(Source data Opens)
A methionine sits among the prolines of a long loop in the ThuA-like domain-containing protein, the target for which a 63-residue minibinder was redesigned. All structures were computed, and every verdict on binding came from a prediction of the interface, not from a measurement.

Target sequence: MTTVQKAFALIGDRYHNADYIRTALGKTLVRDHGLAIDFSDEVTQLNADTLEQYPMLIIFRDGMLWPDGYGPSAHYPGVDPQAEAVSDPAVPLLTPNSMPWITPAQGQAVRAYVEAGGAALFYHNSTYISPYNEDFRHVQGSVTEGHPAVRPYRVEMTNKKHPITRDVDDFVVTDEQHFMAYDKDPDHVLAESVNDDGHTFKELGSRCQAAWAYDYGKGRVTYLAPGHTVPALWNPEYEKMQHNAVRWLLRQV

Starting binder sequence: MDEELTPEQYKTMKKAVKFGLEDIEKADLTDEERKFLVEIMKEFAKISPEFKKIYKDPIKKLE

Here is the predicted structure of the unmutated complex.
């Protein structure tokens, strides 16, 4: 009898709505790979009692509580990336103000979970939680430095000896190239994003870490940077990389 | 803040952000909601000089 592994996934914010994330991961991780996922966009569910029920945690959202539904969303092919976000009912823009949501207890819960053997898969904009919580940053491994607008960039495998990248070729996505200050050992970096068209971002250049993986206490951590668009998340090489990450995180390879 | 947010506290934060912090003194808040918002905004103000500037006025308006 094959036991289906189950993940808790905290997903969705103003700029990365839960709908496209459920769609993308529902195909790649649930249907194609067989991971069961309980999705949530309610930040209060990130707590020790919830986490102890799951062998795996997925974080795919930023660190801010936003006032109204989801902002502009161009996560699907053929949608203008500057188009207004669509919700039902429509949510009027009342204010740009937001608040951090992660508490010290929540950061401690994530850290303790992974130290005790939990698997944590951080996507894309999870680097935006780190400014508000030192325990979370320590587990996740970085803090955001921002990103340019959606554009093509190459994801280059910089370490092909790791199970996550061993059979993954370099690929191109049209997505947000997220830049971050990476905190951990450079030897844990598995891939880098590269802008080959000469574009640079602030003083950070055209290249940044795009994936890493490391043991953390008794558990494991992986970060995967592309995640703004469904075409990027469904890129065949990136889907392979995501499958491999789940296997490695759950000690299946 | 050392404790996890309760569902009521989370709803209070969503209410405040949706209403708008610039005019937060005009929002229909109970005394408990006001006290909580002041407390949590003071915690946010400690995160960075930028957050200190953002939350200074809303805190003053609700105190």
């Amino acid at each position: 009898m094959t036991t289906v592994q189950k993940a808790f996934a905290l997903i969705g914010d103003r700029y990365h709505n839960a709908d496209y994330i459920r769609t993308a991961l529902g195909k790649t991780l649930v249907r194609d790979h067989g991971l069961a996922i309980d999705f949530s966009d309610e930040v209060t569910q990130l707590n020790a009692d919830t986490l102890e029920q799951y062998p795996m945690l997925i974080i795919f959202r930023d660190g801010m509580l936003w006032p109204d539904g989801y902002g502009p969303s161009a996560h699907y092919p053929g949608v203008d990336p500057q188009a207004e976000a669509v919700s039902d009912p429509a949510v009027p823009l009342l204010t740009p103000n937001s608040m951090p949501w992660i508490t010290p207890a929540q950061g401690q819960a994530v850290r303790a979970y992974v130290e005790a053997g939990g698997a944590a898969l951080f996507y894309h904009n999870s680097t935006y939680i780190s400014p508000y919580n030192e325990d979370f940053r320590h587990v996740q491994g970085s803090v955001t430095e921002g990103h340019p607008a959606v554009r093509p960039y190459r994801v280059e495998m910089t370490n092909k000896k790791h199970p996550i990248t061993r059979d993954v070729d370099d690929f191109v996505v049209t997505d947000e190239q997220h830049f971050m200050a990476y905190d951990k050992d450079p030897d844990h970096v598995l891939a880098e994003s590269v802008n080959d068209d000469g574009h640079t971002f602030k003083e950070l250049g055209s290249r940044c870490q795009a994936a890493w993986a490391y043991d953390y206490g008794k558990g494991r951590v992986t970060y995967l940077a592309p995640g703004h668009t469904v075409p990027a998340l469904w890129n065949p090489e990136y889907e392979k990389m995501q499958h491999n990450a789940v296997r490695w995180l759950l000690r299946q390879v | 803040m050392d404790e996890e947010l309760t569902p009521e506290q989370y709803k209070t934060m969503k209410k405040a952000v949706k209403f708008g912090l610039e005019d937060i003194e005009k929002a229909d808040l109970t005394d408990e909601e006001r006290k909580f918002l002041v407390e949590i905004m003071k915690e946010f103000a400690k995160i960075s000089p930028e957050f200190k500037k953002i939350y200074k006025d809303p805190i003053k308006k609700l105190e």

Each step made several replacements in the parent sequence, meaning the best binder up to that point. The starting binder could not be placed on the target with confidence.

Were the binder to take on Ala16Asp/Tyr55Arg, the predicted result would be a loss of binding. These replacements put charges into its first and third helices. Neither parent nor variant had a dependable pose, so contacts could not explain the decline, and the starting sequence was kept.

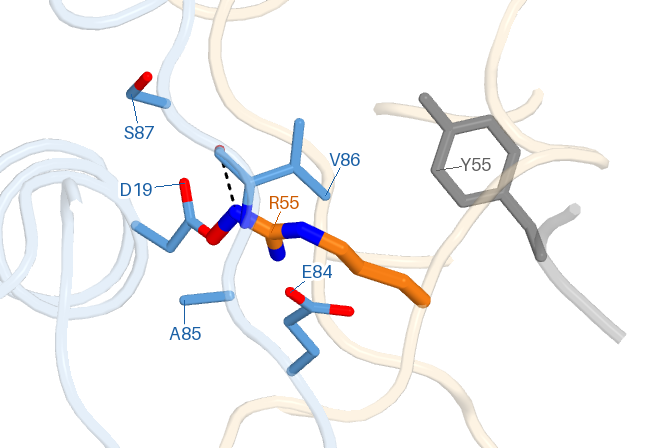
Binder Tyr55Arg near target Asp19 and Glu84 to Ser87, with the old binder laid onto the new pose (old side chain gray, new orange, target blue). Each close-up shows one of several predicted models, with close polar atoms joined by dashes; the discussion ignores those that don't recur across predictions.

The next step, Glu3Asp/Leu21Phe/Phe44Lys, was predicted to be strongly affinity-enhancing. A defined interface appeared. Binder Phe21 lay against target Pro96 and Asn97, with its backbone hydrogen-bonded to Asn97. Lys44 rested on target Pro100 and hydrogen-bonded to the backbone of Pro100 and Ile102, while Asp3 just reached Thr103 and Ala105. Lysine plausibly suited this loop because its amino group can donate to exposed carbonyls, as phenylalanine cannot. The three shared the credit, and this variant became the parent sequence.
(Source data Closes)
(Source data Opens)
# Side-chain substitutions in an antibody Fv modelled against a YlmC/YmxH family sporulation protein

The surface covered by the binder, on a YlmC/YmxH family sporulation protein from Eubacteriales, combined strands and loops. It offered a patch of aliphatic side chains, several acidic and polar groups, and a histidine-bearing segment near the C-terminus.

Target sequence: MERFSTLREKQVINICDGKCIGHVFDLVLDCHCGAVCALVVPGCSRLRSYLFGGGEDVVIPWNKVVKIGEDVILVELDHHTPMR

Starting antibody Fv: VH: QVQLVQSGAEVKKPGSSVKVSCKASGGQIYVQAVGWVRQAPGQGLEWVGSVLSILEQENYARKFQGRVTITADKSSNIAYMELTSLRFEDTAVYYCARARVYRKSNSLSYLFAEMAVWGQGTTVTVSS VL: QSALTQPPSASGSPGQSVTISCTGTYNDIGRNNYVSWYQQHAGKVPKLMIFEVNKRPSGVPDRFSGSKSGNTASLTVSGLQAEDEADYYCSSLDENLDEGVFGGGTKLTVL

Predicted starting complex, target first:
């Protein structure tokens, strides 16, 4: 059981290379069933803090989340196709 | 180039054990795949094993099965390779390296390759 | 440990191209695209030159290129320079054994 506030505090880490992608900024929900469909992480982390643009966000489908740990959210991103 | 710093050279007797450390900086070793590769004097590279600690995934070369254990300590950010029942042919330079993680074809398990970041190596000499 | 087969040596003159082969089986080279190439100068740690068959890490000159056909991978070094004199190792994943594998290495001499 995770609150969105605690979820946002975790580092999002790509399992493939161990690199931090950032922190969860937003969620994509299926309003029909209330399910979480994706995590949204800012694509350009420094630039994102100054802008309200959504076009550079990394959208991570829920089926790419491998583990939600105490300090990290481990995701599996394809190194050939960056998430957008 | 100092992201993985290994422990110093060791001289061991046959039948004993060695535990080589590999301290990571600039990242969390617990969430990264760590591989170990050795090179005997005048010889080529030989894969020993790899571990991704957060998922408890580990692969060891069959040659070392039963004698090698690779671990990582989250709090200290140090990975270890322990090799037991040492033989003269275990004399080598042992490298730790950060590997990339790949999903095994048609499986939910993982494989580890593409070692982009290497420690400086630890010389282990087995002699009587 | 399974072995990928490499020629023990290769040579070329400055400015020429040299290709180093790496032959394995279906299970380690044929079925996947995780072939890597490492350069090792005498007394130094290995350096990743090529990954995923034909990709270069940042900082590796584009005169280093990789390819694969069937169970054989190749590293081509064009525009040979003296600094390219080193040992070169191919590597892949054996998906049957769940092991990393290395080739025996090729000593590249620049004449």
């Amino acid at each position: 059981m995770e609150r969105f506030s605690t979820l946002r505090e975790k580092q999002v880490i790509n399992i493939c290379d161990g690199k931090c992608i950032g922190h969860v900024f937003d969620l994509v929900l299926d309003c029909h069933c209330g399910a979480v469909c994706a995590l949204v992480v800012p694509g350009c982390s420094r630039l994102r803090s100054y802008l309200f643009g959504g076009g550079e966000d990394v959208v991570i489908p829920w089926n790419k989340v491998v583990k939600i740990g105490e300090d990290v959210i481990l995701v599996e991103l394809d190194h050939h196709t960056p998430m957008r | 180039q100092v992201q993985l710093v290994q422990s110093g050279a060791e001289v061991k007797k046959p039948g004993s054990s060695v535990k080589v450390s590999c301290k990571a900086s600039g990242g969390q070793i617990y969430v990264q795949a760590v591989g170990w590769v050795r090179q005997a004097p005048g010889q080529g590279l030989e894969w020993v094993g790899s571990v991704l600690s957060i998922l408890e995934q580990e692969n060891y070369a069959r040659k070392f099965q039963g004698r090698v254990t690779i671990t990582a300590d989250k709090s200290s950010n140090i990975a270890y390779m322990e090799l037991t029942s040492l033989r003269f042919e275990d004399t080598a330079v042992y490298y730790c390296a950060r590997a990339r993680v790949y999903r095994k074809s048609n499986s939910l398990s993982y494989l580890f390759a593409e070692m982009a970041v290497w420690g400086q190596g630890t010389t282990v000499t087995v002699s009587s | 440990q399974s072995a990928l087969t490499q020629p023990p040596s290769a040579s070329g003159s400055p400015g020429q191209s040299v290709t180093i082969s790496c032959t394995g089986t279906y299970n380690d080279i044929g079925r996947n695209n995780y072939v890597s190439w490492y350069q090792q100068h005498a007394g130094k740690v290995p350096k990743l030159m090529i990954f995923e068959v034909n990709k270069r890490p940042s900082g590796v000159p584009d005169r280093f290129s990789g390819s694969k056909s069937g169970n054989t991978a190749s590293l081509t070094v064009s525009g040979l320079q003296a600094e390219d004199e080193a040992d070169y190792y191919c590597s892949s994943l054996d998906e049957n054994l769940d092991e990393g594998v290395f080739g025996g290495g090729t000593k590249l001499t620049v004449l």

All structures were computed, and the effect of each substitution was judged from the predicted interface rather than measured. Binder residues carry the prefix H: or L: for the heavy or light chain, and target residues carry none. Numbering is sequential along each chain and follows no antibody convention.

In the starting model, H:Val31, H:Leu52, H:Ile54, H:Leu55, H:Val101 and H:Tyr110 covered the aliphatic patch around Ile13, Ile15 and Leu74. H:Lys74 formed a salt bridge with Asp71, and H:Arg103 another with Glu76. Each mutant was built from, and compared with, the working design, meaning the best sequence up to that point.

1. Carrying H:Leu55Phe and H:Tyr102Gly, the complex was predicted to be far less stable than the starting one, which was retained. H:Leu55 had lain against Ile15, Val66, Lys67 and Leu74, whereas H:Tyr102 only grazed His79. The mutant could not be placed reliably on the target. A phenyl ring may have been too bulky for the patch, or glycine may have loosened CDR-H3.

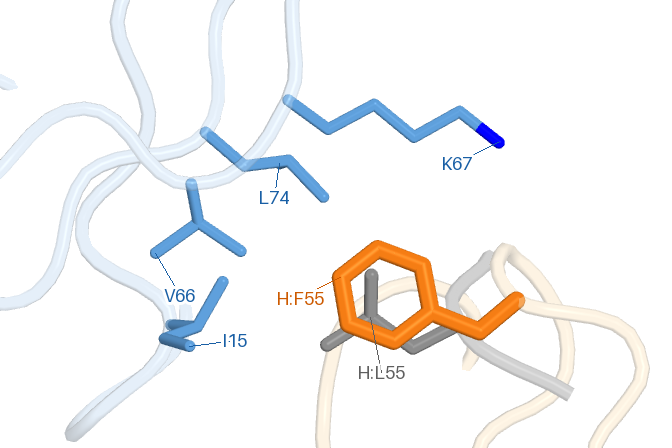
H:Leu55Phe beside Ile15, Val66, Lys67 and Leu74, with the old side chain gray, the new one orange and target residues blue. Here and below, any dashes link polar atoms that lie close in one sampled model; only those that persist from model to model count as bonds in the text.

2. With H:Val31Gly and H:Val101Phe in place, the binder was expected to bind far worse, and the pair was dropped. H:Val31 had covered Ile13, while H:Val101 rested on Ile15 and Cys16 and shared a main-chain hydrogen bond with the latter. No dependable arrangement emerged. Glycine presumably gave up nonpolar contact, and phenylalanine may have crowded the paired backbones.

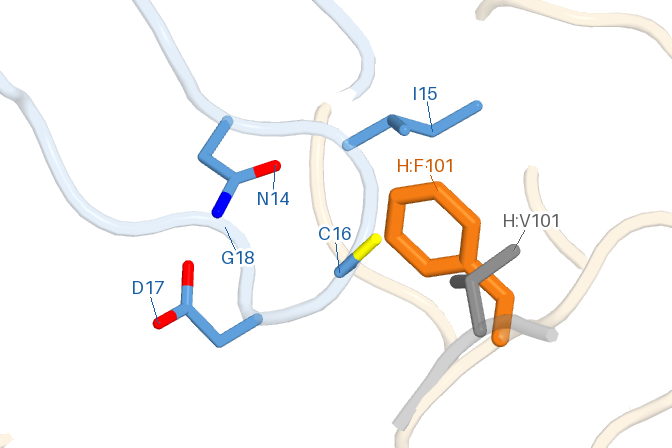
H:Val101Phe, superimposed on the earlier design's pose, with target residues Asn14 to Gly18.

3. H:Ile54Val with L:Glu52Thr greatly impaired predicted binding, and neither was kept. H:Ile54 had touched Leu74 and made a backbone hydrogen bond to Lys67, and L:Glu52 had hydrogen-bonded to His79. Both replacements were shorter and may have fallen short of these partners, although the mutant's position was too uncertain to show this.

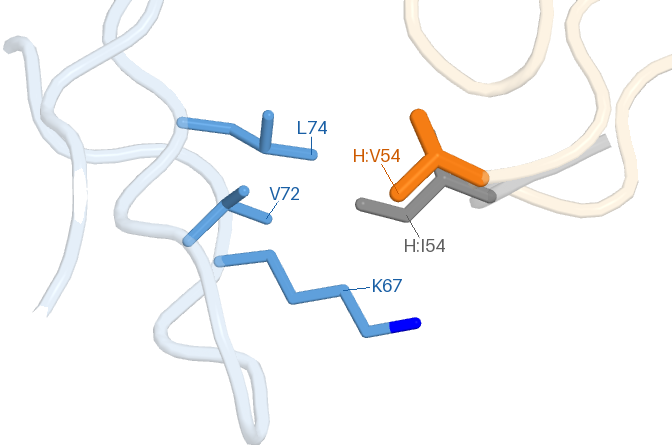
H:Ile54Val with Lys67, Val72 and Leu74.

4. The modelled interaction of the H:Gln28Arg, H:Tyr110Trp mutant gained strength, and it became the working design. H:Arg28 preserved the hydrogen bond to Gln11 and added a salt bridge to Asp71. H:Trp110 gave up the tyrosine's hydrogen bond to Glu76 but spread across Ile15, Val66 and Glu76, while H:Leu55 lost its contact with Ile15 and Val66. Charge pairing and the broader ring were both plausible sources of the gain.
(Source data Closes)
Exercise instructions: Would you retype exactly the lines above, from the line with "A methionine sits" to the line with "Here is the", with both end lines kept and nothing more?

Response to the exercise:
A methionine sits among the prolines of a long loop in the ThuA-like domain-containing protein, the target for which a 63-residue minibinder was redesigned. All structures were computed, and every verdict on binding came from a prediction of the interface, not from a measurement.

Target sequence: MTTVQKAFALIGDRYHNADYIRTALGKTLVRDHGLAIDFSDEVTQLNADTLEQYPMLIIFRDGMLWPDGYGPSAHYPGVDPQAEAVSDPAVPLLTPNSMPWITPAQGQAVRAYVEAGGAALFYHNSTYISPYNEDFRHVQGSVTEGHPAVRPYRVEMTNKKHPITRDVDDFVVTDEQHFMAYDKDPDHVLAESVNDDGHTFKELGSRCQAAWAYDYGKGRVTYLAPGHTVPALWNPEYEKMQHNAVRWLLRQV

Starting binder sequence: MDEELTPEQYKTMKKAVKFGLEDIEKADLTDEERKFLVEIMKEFAKISPEFKKIYKDPIKKLE

Here is the predicted structure of the unmutated complex.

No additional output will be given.